Poco tiempo después supieron que Enrique Tudor, incapaz de esperar por más tiempo la llegada de su adorada novia a Hampton Court, había tomado un caballo y había acudido a su encuentro para «alimentar el amor que sentía por la que iba a ser su esposa», como había dicho a su primer ministro, Cromwell. Vestido con un abrigo verde, ocultando su rostro bajo un sombrero y trayendo en la mano una docena de pieles de marta con las que pensaba obsequiar a lady Ana irrumpió en la sala de audiencias del palacio del obispo. La reina emitió un grito de terror al ver a aquel hombre de elevada estatura envuelto en pieles y la emprendió a golpes con él. El rey apartó a «aquella loca» de un empujón y la miró ceñudo.

Hans von Grafsteen le hizo una reverencia y se apresuró a disculparse en nombre de su señora.

– Su alteza no sabe quién sois. Dejadme que se lo explique.

– ¡Date prisa, muchacho! -se impacientó Enrique Tudor-. Llevo meses esperando la llegada de esta dama y estoy impaciente por empezar a cortejarla -añadió acercándose para mirarla de cerca.

– No, os asustéis, alteza -dijo Hans a su señora-. Este caballero es el rey, que ha venido a daros la bienvenida personalmente.

– ¿Estás seguro de que este oso sin modales es el rey? -se sorprendió la princesa soltando el almohadón con el que había atizado en la cabeza a Enrique Tudor-. Gott im Himmel!-exclamó-. ¿Dónde me he metido, Hans?

– Está esperando que le saludéis, señora.

– Si no hay más remedio… -suspiró lady Ana, resignada, disponiéndose a hacer una reverencia al rey.
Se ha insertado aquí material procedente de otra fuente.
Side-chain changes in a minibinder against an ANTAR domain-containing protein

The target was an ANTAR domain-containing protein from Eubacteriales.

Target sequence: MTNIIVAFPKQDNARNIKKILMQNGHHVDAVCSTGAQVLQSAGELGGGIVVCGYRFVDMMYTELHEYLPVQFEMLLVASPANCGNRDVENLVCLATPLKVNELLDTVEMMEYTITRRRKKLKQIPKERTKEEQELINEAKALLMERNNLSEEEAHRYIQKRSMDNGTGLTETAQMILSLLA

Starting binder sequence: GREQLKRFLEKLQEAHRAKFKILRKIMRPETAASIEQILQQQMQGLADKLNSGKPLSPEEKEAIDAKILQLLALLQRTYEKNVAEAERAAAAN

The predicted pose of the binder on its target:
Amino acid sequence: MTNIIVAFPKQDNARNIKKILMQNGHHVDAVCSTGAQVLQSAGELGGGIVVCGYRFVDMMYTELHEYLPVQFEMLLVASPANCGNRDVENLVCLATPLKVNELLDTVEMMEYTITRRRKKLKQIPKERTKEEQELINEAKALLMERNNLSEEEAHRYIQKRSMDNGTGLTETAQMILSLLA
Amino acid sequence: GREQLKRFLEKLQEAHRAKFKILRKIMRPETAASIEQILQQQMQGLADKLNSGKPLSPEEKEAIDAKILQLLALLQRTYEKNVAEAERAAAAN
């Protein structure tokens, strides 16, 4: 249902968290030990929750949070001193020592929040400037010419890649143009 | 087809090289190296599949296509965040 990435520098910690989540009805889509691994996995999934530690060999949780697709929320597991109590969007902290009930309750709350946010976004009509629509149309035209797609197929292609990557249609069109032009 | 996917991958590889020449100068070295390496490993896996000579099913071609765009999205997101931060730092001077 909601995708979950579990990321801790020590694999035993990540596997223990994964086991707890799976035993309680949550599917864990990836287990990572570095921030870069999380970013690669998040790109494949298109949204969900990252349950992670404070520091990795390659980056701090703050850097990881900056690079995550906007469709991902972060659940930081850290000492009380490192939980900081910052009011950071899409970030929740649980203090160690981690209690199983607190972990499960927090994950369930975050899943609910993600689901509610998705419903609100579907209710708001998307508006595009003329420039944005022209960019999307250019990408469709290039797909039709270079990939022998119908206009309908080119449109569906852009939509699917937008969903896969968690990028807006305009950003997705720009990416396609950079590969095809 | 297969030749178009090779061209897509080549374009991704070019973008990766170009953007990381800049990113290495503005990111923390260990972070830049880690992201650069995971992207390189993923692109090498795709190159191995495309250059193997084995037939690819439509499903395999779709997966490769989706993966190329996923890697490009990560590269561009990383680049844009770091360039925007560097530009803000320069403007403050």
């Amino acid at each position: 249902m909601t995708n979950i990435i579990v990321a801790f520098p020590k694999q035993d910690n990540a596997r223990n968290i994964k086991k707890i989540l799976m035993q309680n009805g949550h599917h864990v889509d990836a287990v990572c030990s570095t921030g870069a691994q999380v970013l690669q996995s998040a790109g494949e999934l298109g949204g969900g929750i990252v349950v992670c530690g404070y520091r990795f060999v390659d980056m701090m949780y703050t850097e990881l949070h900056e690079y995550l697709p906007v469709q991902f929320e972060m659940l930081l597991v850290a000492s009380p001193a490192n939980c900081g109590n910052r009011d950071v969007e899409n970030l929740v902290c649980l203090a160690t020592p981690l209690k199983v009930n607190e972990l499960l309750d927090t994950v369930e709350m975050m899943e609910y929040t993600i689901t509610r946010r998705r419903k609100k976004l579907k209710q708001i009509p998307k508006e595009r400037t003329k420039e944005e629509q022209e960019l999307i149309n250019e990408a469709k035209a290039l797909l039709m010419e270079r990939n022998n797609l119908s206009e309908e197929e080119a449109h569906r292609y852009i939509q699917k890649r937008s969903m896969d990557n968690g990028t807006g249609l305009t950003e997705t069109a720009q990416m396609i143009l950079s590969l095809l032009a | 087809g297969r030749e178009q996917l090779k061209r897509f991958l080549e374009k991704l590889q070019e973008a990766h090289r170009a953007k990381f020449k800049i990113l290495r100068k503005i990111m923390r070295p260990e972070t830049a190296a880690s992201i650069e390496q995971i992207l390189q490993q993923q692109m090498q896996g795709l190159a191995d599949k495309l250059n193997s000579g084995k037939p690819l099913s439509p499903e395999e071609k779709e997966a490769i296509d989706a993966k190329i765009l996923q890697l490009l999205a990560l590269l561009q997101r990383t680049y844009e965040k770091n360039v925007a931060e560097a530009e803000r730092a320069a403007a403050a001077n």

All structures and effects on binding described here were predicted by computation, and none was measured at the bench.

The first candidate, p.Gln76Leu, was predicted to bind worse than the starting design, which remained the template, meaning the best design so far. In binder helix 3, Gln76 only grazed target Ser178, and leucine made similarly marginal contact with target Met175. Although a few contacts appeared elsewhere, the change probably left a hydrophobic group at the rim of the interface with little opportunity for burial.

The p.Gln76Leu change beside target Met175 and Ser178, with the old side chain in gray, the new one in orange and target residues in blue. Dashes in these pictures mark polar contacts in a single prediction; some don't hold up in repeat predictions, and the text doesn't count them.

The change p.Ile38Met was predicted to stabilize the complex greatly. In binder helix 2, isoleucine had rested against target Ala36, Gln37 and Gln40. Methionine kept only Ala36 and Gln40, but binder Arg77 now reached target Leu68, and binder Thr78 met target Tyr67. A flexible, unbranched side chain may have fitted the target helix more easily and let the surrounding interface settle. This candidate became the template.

¡Parece tan dócil y bondadosa!, se dijo Enrique Tudor recuperando su buen humor. La pobrecilla está asustada y a pesar de ello no ha dejado a un lado sus buenos modales. Qué modestia, qué delicadeza en sus movimientos… ¡qué mujer tan enorme! ¿Dónde está la dama del retrato?, se preguntó alarmado cuando lady Ana se puso en pie y le miró directamente a los ojos.